Maryland Democrats, for their part, have used their new trifecta to speed up the state’s transition to a $15-per-hour minimum wage, expand tax credits for low-income residents, limit where people can carry firearms in public places and protect abortion rights.
One final observation: Over the long term, state policies have a measurable impact on life expectancy. Writing for The American Prospect, Paul Starr summarizes the results of a 2020 paper looking at the disparity in life expectancy between the most liberal states and the most conservative states, singling out Connecticut and Oklahoma as two states where policies shifted the most, either to the left or to the right. “Their model,” Starr writes, “indicated that if all states’ policies were the same as Connecticut’s in 2014, U.S. life expectancy would have been two years longer for women and 1.3 years longer for men — and if all states’ policies were like Oklahoma’s, Americans’ lives would have been shorter.”
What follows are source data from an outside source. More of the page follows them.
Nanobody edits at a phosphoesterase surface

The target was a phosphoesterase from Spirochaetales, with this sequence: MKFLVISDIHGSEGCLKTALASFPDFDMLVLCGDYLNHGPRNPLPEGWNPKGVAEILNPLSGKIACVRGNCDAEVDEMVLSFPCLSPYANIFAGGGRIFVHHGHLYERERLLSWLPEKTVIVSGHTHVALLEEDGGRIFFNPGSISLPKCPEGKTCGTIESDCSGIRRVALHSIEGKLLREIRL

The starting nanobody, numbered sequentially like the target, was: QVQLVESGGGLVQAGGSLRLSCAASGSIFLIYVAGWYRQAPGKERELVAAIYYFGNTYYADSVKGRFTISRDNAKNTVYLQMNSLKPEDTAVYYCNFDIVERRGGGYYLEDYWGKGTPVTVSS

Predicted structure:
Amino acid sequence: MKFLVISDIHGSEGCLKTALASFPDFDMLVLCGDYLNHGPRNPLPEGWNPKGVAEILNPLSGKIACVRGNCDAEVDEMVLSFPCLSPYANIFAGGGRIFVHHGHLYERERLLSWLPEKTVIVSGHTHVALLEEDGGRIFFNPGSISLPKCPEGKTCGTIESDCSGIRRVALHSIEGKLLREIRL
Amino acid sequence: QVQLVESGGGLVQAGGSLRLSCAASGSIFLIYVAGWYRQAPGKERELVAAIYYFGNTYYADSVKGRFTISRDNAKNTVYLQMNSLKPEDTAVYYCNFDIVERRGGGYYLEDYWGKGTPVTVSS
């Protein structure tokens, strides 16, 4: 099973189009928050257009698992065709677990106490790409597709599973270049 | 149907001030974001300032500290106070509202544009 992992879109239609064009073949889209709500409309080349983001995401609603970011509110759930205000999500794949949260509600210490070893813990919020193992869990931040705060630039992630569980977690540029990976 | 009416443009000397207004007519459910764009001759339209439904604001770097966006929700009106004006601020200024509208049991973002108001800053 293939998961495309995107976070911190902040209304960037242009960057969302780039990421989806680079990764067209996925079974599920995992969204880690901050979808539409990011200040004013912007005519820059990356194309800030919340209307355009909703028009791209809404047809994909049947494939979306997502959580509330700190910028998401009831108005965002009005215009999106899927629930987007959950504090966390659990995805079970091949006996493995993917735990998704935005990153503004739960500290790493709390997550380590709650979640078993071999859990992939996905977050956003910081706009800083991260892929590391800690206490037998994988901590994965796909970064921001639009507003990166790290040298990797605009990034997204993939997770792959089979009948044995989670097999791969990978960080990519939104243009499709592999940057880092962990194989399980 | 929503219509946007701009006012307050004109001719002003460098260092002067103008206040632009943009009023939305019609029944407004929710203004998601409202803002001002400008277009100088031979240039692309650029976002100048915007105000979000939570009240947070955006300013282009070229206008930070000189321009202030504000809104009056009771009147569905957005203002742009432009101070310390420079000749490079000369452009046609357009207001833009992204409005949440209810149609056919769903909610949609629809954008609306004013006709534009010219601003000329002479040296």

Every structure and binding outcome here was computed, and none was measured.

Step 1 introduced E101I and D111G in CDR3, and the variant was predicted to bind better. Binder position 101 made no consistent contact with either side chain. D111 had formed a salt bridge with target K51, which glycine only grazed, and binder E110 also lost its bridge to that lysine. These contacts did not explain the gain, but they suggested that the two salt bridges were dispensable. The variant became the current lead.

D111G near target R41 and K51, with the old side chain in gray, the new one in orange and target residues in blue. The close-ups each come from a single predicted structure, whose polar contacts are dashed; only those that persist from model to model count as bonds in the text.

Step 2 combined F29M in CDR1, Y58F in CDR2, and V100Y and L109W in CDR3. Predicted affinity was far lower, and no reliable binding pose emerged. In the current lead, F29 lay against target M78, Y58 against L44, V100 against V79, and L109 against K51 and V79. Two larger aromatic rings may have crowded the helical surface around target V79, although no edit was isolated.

Americans are often taught to think of the differences between Republicans and Democrats as a set of reasonable disagreements over how to tackle agreed-upon problems. But what we can see, in the divergent agendas of Republican-led states and Democrat-led states, is how the differences have far more to do with the actual purpose of government. For Democrats, that purpose is usually the public good. For Republicans, that purpose is harsh social regulation, with little apparent regard for the lives of those who have to endure these policies.